**Extracted data entries**.

▶

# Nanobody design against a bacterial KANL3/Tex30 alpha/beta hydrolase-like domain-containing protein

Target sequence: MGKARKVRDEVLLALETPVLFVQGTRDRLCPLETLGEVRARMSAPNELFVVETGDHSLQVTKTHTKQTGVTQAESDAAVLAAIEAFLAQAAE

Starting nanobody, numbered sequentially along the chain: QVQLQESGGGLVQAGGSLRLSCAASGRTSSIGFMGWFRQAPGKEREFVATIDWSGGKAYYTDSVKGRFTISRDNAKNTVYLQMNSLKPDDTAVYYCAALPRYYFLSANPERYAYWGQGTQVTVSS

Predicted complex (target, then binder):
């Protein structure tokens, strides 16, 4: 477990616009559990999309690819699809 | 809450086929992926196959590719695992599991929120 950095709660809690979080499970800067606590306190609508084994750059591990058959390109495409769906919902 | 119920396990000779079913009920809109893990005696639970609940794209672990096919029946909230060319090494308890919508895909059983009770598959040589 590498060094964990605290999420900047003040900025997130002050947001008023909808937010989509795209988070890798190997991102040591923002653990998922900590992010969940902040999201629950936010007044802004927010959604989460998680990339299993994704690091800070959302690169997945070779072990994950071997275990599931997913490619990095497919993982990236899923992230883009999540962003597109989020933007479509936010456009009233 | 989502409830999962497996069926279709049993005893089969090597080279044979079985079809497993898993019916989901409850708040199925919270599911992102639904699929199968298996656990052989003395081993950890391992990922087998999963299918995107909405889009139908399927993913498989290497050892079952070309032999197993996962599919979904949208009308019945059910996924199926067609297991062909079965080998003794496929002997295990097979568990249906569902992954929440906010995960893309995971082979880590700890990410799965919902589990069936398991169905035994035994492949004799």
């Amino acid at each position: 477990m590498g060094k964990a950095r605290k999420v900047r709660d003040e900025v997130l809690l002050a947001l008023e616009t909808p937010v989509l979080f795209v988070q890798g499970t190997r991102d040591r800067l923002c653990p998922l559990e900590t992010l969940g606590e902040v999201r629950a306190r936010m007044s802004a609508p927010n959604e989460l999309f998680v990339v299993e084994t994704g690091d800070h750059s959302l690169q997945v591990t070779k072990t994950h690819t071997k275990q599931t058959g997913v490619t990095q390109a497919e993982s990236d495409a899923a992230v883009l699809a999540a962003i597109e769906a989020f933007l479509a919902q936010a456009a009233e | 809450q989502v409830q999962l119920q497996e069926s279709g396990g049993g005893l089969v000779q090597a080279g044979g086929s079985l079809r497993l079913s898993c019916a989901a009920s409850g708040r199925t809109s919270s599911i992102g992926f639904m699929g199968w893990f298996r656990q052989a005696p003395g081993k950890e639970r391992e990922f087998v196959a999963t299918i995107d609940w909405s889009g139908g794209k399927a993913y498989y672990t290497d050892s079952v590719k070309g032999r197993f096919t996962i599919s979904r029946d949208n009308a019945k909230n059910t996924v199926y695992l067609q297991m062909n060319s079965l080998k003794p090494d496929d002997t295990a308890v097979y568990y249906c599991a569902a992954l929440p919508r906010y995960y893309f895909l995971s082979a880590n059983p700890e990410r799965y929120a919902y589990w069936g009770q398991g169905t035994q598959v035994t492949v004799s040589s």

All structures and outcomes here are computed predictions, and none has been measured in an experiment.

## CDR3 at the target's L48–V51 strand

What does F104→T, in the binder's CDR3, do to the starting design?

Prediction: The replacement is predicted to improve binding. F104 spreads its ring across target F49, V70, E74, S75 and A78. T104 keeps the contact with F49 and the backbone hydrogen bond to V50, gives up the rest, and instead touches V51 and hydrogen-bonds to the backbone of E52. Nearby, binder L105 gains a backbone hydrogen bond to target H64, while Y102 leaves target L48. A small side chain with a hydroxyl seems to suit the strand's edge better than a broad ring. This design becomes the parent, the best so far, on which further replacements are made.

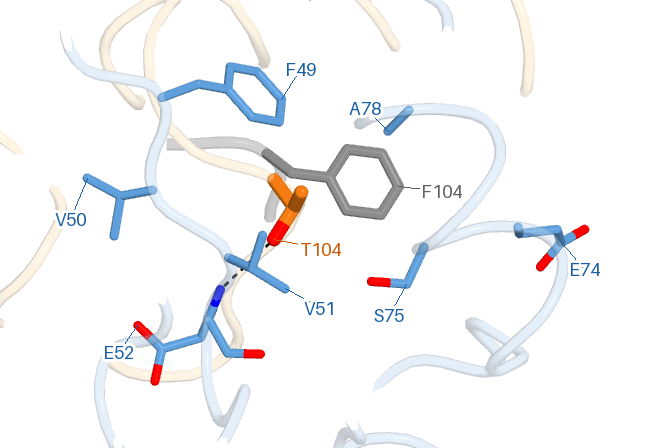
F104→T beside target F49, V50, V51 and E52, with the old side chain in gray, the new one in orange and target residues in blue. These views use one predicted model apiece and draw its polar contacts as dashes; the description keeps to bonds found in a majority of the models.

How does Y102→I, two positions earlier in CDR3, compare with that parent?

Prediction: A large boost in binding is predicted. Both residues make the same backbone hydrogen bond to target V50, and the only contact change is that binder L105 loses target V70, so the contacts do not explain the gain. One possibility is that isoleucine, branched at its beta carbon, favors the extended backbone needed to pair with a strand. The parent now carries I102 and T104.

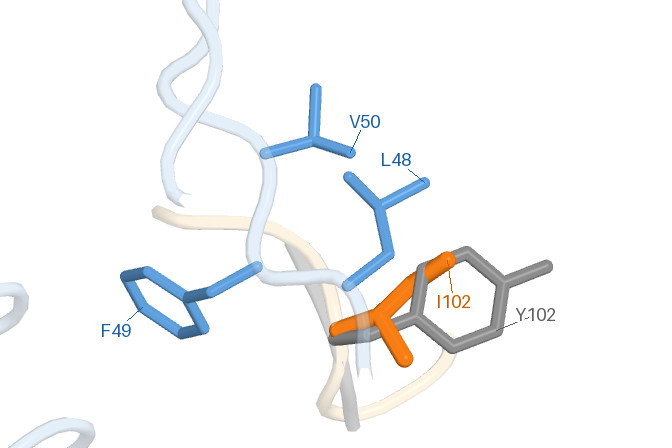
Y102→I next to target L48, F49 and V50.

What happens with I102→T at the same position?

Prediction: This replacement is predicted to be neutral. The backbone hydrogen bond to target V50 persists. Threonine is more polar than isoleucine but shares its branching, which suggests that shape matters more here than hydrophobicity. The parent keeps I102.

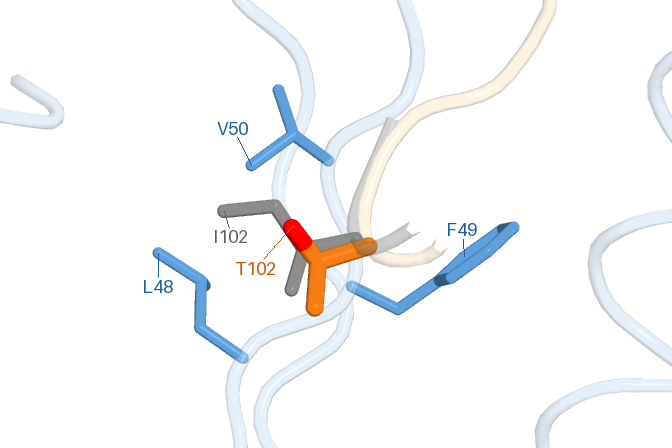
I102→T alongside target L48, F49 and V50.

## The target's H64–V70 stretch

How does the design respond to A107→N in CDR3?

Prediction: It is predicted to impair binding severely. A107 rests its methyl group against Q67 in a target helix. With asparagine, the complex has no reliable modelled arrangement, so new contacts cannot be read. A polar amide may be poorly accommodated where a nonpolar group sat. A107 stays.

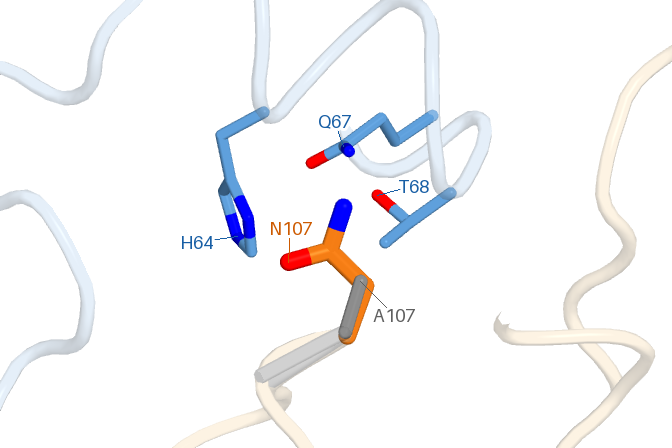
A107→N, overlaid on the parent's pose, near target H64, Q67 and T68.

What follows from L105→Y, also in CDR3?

◀
▶

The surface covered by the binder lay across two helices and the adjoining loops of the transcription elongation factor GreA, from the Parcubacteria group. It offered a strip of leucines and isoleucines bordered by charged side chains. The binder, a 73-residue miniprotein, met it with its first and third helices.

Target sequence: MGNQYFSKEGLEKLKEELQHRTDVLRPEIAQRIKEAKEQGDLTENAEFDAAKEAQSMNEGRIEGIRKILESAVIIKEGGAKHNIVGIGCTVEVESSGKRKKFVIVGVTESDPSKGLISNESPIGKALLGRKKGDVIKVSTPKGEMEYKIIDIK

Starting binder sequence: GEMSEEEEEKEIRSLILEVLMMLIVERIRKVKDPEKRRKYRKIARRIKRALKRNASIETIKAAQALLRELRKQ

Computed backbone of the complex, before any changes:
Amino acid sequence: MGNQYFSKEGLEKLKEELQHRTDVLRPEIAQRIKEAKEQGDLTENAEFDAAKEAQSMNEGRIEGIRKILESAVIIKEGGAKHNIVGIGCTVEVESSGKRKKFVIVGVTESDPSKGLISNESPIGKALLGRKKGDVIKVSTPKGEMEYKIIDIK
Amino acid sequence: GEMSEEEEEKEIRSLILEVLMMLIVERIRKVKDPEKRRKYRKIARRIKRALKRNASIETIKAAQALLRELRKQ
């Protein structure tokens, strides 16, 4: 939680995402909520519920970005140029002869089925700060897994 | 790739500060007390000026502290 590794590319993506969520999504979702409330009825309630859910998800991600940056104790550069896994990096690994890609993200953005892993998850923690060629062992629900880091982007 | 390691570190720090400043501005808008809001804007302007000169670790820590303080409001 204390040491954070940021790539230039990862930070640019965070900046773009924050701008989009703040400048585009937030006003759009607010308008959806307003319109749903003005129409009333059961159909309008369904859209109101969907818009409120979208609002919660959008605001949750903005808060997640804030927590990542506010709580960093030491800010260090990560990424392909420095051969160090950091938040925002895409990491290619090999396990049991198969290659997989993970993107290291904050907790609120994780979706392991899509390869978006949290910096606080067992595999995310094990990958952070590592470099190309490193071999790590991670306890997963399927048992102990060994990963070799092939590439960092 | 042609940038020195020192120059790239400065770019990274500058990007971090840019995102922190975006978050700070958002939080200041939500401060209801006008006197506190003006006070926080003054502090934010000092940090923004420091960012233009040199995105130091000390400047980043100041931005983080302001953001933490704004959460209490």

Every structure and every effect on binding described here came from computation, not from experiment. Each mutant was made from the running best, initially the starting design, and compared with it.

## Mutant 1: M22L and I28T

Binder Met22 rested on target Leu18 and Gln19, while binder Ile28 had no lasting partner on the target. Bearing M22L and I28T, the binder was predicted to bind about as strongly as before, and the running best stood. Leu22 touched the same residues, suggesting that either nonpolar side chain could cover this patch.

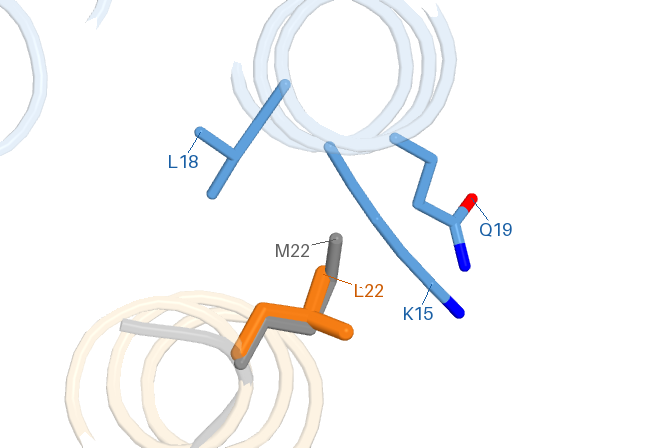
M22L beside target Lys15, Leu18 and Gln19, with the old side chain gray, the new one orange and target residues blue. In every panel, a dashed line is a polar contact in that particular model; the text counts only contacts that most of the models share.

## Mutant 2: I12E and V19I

◀

Every line above that holds the word "experiment" is to be found and copied.

**Solution to this task**.
All structures and outcomes here are computed predictions, and none has been measured in an experiment.
Every structure and every effect on binding described here came from computation, not from experiment. Each mutant was made from the running best, initially the starting design, and compared with it.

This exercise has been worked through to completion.